AIM OF THE TASK:
The answer should be a single number: how many lines in the material contain "residues".

EXERCISE INPUT:
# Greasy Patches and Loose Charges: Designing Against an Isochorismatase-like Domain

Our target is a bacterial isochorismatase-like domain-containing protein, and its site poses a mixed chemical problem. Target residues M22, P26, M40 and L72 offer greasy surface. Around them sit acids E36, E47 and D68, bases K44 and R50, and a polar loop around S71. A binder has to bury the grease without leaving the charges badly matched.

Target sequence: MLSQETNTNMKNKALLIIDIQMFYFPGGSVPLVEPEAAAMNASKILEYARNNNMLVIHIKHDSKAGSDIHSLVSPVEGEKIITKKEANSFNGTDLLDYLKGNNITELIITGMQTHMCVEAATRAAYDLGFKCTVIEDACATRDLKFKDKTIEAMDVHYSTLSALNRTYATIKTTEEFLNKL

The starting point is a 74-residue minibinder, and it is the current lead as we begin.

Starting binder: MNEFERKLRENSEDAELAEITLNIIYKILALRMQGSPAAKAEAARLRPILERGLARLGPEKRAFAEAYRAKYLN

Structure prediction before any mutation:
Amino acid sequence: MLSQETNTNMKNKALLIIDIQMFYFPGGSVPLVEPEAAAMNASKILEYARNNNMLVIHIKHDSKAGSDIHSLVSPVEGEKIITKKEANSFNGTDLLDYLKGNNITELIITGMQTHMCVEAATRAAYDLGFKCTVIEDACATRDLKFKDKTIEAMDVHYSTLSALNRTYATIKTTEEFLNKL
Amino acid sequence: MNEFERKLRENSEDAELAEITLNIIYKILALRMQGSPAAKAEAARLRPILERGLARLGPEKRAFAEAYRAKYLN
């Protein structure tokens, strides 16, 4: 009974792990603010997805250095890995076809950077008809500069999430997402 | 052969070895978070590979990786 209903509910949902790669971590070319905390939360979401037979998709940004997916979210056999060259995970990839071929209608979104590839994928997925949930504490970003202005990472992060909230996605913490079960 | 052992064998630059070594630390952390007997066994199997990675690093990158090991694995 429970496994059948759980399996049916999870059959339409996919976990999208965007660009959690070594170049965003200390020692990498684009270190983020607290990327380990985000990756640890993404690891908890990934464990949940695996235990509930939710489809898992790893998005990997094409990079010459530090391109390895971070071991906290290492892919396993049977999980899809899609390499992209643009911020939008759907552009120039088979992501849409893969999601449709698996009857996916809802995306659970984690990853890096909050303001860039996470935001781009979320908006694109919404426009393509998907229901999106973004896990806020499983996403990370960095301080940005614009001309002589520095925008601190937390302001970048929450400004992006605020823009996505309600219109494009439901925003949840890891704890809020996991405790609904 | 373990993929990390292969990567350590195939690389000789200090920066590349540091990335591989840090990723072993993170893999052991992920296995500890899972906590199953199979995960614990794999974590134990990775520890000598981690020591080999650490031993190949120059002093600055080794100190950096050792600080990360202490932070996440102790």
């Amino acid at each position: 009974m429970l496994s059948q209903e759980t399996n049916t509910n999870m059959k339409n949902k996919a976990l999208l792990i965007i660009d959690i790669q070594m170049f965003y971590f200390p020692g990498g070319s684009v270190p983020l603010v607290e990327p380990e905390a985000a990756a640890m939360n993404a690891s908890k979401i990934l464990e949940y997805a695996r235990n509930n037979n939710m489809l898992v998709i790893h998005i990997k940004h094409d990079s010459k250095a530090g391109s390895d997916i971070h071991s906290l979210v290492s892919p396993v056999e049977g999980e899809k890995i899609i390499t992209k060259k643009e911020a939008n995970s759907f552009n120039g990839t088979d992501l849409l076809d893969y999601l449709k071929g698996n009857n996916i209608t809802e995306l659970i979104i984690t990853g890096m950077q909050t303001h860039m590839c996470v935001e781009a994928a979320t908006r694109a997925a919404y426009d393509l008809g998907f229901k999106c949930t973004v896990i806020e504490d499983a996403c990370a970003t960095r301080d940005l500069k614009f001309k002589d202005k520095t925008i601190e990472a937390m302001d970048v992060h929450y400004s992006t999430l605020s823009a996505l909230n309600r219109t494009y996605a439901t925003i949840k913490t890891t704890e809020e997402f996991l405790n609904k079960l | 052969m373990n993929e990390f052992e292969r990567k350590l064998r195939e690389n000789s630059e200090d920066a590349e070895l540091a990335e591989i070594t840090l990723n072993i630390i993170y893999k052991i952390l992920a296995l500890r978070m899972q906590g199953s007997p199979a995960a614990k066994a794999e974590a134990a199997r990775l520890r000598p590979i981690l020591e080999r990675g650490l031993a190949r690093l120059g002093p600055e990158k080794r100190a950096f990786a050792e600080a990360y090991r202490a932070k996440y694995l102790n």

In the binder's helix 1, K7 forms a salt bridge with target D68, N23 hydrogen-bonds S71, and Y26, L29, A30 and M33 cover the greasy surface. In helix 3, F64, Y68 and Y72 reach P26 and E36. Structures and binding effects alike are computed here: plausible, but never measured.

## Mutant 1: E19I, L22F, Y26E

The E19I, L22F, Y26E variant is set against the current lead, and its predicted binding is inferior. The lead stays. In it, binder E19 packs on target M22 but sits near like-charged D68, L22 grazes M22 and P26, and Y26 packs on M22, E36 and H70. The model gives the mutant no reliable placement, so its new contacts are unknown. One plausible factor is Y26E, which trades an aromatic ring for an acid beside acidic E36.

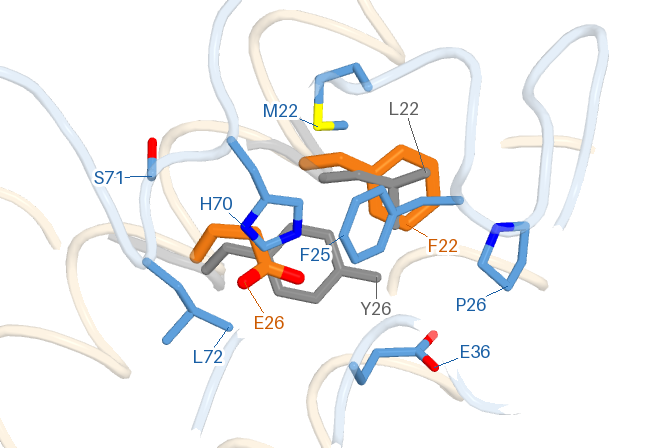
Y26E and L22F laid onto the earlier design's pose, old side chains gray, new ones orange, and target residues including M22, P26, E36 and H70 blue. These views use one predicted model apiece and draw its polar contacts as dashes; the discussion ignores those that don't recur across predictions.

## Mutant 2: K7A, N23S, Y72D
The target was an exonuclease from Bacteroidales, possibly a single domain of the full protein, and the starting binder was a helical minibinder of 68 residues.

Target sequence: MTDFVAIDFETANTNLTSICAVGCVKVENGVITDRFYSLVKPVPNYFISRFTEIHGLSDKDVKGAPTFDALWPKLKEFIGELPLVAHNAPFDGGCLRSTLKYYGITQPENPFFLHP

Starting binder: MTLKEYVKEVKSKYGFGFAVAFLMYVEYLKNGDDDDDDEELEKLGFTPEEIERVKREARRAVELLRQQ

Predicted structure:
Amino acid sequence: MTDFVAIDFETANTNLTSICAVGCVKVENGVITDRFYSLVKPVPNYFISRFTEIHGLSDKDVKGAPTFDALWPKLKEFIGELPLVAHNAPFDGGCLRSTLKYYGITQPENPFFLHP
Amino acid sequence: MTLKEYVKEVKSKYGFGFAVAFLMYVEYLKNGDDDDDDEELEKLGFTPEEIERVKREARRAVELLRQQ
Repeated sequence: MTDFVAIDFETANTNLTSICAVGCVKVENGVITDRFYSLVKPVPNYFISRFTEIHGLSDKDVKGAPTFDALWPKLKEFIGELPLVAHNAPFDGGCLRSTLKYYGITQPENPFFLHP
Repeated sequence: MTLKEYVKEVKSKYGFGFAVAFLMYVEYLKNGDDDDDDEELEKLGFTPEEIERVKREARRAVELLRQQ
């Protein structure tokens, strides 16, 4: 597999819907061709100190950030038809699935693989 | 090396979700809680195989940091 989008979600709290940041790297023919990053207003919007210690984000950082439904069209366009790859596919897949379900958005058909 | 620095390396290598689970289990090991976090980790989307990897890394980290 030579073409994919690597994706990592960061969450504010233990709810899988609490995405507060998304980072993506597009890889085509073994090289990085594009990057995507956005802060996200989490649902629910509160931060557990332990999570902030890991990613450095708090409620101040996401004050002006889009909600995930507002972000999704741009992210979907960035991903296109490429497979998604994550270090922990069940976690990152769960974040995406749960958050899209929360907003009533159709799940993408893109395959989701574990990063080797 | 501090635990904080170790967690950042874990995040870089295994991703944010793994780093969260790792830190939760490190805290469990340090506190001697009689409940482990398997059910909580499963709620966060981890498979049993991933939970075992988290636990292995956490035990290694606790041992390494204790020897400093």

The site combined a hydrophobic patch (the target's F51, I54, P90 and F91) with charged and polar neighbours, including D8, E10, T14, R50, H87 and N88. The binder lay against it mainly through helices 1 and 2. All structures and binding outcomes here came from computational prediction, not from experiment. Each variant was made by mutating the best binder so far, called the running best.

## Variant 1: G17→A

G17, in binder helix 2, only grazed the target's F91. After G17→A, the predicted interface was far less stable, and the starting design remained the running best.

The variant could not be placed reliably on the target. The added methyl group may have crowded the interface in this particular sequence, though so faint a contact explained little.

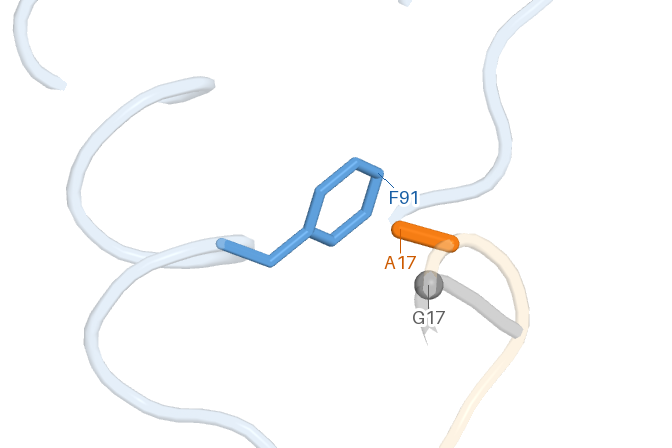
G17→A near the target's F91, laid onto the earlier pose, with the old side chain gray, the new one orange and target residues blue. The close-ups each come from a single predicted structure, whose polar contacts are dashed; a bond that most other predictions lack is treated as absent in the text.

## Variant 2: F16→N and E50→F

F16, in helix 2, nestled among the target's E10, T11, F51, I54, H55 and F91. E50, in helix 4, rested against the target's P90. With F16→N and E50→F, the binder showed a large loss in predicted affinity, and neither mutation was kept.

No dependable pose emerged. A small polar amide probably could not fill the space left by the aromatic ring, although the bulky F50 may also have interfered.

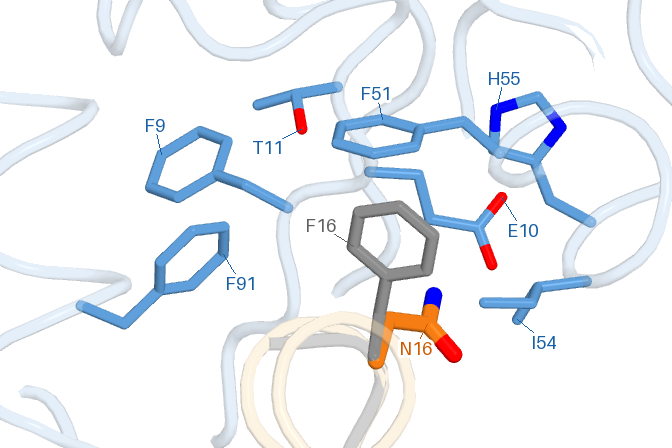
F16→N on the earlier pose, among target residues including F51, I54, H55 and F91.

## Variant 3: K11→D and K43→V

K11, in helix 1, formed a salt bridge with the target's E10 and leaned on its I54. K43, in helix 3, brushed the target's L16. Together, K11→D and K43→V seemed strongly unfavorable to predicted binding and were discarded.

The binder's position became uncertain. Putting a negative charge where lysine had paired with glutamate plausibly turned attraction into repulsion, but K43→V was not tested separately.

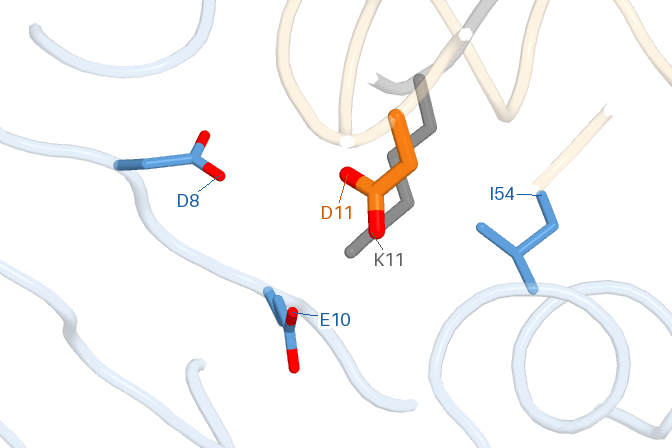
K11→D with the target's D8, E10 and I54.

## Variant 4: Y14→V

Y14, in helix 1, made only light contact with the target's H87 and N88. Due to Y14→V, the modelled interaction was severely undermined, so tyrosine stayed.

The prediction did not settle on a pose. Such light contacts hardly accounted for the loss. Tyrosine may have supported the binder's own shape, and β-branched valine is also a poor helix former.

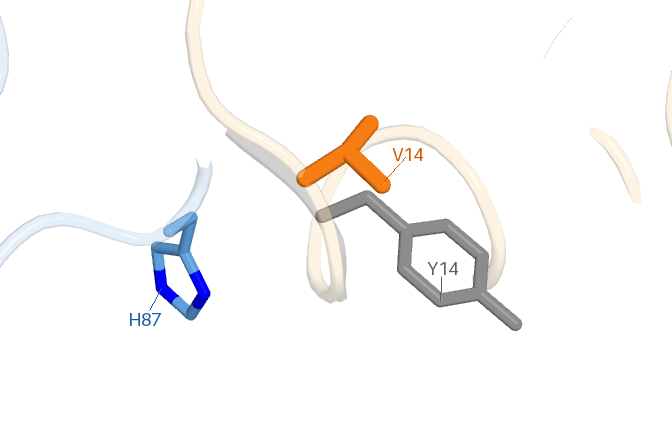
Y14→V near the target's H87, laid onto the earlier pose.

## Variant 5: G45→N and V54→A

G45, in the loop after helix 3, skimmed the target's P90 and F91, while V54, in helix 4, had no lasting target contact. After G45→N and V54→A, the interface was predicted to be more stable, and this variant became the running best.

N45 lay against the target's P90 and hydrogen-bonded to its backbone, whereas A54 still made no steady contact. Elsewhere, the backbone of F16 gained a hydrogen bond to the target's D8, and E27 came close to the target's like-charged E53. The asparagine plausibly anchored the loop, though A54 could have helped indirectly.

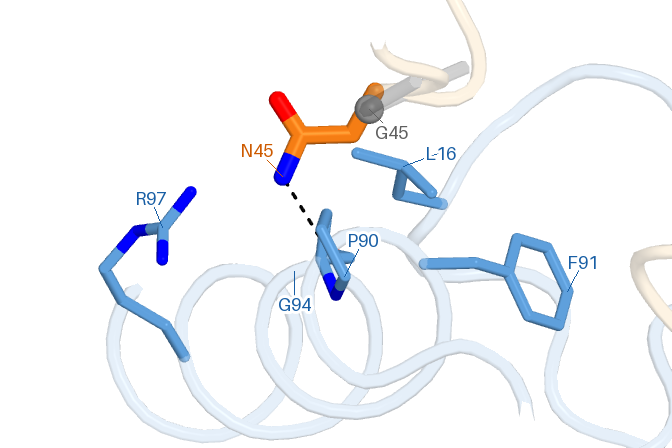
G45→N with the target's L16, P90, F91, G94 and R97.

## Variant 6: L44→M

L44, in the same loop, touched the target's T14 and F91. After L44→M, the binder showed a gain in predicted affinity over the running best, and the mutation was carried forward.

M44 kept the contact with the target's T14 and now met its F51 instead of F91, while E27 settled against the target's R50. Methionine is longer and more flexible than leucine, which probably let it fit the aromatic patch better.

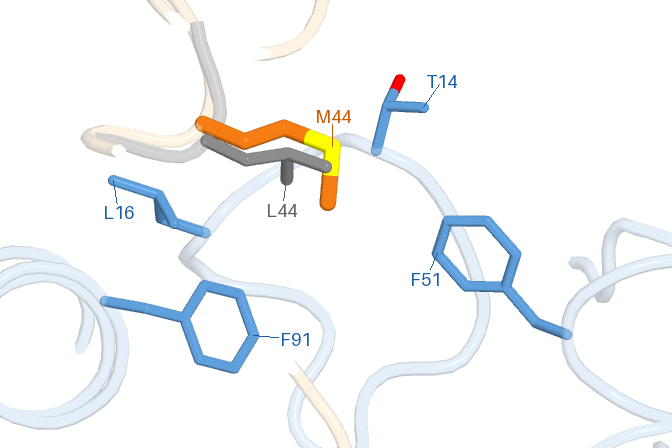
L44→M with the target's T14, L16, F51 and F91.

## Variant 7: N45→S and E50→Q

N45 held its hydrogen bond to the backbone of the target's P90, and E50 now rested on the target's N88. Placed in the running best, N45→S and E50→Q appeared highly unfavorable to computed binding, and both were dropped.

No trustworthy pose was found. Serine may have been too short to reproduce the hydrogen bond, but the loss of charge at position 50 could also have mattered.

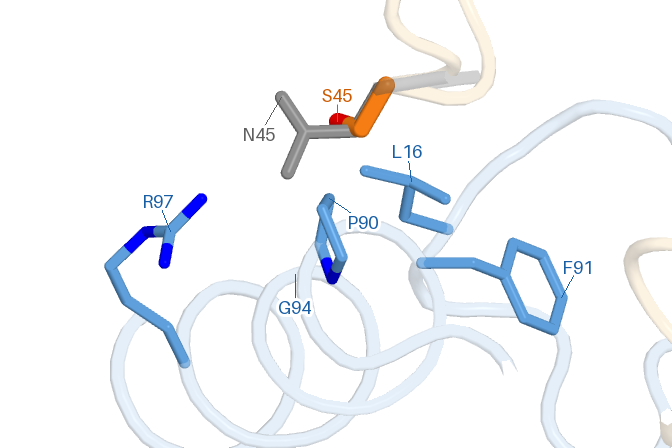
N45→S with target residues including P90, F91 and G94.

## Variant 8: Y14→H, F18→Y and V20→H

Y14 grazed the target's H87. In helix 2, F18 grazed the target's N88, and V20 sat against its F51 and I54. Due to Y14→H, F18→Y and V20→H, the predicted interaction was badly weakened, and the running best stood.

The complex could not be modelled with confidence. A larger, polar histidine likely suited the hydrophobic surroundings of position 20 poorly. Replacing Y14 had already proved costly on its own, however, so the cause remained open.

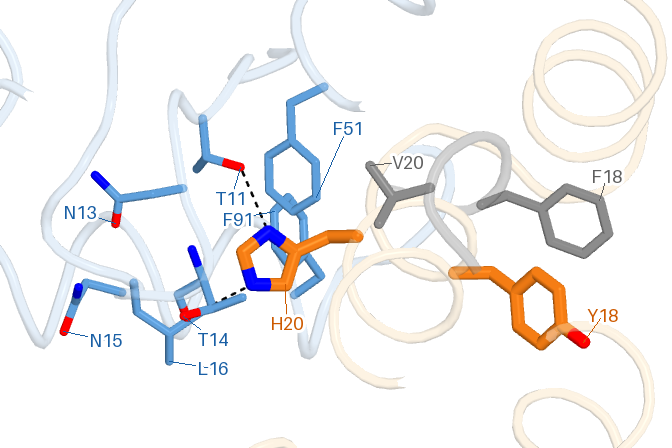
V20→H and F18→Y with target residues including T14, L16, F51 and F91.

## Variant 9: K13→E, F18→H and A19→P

THE COMPLETED TASK:
7